Aim of the exercise
Go through the data below and return each line where the string "model" occurs.

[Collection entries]
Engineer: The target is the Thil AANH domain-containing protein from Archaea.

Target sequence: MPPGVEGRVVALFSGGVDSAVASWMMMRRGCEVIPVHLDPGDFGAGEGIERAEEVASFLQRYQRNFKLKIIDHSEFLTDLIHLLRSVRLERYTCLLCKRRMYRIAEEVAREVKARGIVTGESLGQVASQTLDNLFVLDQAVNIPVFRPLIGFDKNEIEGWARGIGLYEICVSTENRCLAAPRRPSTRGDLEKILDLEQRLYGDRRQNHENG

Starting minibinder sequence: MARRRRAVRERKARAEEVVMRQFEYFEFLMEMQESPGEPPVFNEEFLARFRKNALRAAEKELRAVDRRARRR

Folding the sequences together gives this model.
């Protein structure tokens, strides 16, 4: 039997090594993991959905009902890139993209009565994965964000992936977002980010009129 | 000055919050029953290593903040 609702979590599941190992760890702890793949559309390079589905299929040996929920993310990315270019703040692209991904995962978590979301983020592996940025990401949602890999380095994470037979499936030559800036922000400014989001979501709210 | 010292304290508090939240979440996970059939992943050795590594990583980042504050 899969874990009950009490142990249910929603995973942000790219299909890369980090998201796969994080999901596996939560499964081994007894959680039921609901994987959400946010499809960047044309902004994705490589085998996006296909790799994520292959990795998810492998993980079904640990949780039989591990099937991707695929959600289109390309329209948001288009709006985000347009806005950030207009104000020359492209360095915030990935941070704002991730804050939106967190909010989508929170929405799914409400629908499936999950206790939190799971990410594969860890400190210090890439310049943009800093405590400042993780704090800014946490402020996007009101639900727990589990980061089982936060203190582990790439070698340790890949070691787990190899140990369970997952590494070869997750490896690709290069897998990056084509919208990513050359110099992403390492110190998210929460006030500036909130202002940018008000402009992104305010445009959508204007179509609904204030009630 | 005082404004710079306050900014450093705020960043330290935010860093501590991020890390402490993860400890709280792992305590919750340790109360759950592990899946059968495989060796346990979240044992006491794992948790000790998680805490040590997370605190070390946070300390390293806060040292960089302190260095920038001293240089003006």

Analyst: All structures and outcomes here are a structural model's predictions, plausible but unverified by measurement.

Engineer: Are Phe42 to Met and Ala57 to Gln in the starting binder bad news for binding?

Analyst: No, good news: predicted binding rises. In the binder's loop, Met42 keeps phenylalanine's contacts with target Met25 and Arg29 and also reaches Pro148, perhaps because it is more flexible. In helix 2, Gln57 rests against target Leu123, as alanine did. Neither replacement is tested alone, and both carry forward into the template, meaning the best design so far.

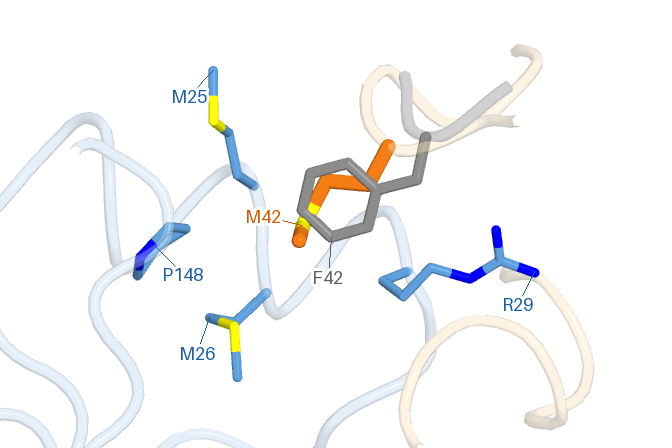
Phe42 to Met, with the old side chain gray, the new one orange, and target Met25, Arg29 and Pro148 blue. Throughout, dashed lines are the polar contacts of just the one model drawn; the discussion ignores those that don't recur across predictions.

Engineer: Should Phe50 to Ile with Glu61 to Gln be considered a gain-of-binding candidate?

Expected answer
Folding the sequences together gives this model.
Analyst: All structures and outcomes here are a structural model's predictions, plausible but unverified by measurement.
Phe42 to Met, with the old side chain gray, the new one orange, and target Met25, Arg29 and Pro148 blue. Throughout, dashed lines are the polar contacts of just the one model drawn; the discussion ignores those that don't recur across predictions.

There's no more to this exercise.